START Listed entries
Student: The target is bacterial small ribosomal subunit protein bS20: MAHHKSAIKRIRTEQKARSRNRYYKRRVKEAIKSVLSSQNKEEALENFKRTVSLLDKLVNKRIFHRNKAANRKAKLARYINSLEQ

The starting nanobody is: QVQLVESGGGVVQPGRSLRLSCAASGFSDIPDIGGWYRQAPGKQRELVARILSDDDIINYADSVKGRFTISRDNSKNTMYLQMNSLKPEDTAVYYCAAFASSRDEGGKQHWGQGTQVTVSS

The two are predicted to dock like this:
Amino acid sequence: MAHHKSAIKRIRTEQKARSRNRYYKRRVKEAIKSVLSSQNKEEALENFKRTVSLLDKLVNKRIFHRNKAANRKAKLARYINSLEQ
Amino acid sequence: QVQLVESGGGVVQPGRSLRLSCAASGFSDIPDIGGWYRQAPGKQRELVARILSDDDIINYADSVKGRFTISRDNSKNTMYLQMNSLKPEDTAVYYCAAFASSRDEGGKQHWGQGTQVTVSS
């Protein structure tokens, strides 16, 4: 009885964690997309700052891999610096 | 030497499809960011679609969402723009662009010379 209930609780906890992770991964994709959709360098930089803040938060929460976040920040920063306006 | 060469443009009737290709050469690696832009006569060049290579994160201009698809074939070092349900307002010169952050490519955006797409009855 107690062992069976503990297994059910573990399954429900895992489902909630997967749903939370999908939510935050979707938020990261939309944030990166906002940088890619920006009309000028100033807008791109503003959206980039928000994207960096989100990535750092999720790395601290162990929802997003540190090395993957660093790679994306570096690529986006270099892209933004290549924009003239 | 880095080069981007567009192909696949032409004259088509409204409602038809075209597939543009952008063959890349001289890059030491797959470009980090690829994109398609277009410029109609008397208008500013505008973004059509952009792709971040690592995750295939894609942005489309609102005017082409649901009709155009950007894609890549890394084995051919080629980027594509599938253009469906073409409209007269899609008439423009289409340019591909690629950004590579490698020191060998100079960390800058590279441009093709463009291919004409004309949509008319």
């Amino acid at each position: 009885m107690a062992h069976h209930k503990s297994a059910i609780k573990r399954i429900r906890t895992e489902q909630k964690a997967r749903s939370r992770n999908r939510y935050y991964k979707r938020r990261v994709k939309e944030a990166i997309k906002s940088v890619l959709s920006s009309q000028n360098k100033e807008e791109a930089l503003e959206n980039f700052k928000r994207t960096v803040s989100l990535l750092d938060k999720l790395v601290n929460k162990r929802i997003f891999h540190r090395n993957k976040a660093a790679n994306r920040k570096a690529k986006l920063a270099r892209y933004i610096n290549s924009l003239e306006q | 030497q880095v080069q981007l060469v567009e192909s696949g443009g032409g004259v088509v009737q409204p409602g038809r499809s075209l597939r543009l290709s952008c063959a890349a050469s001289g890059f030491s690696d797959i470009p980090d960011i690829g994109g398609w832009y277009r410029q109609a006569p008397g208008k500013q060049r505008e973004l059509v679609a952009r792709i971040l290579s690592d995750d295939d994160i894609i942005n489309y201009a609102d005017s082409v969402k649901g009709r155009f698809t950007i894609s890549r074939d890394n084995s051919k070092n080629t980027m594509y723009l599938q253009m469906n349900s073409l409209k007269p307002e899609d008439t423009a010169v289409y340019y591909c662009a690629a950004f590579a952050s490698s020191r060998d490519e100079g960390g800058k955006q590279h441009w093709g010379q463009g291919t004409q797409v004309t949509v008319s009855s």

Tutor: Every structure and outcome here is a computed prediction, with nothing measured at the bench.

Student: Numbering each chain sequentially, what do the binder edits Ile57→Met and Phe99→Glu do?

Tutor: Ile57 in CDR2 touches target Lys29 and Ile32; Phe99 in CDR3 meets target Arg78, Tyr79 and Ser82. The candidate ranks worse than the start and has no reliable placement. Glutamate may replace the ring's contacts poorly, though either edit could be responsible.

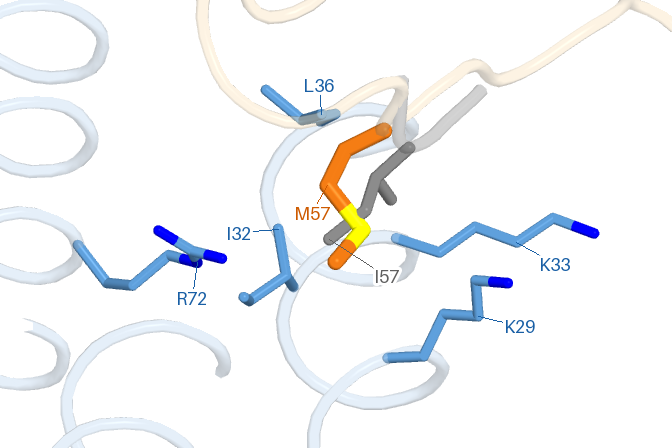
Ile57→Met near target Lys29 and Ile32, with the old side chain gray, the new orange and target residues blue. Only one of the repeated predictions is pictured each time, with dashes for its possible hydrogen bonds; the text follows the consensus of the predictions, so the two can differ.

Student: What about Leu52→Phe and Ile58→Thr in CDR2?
END Listed entries
--- Problem details ---
With the first line of the records as the start and the line holding "The two are" as the end, please copy exactly those lines and no others.

--- Written response ---
Student: The target is bacterial small ribosomal subunit protein bS20: MAHHKSAIKRIRTEQKARSRNRYYKRRVKEAIKSVLSSQNKEEALENFKRTVSLLDKLVNKRIFHRNKAANRKAKLARYINSLEQ

The starting nanobody is: QVQLVESGGGVVQPGRSLRLSCAASGFSDIPDIGGWYRQAPGKQRELVARILSDDDIINYADSVKGRFTISRDNSKNTMYLQMNSLKPEDTAVYYCAAFASSRDEGGKQHWGQGTQVTVSS

The two are predicted to dock like this:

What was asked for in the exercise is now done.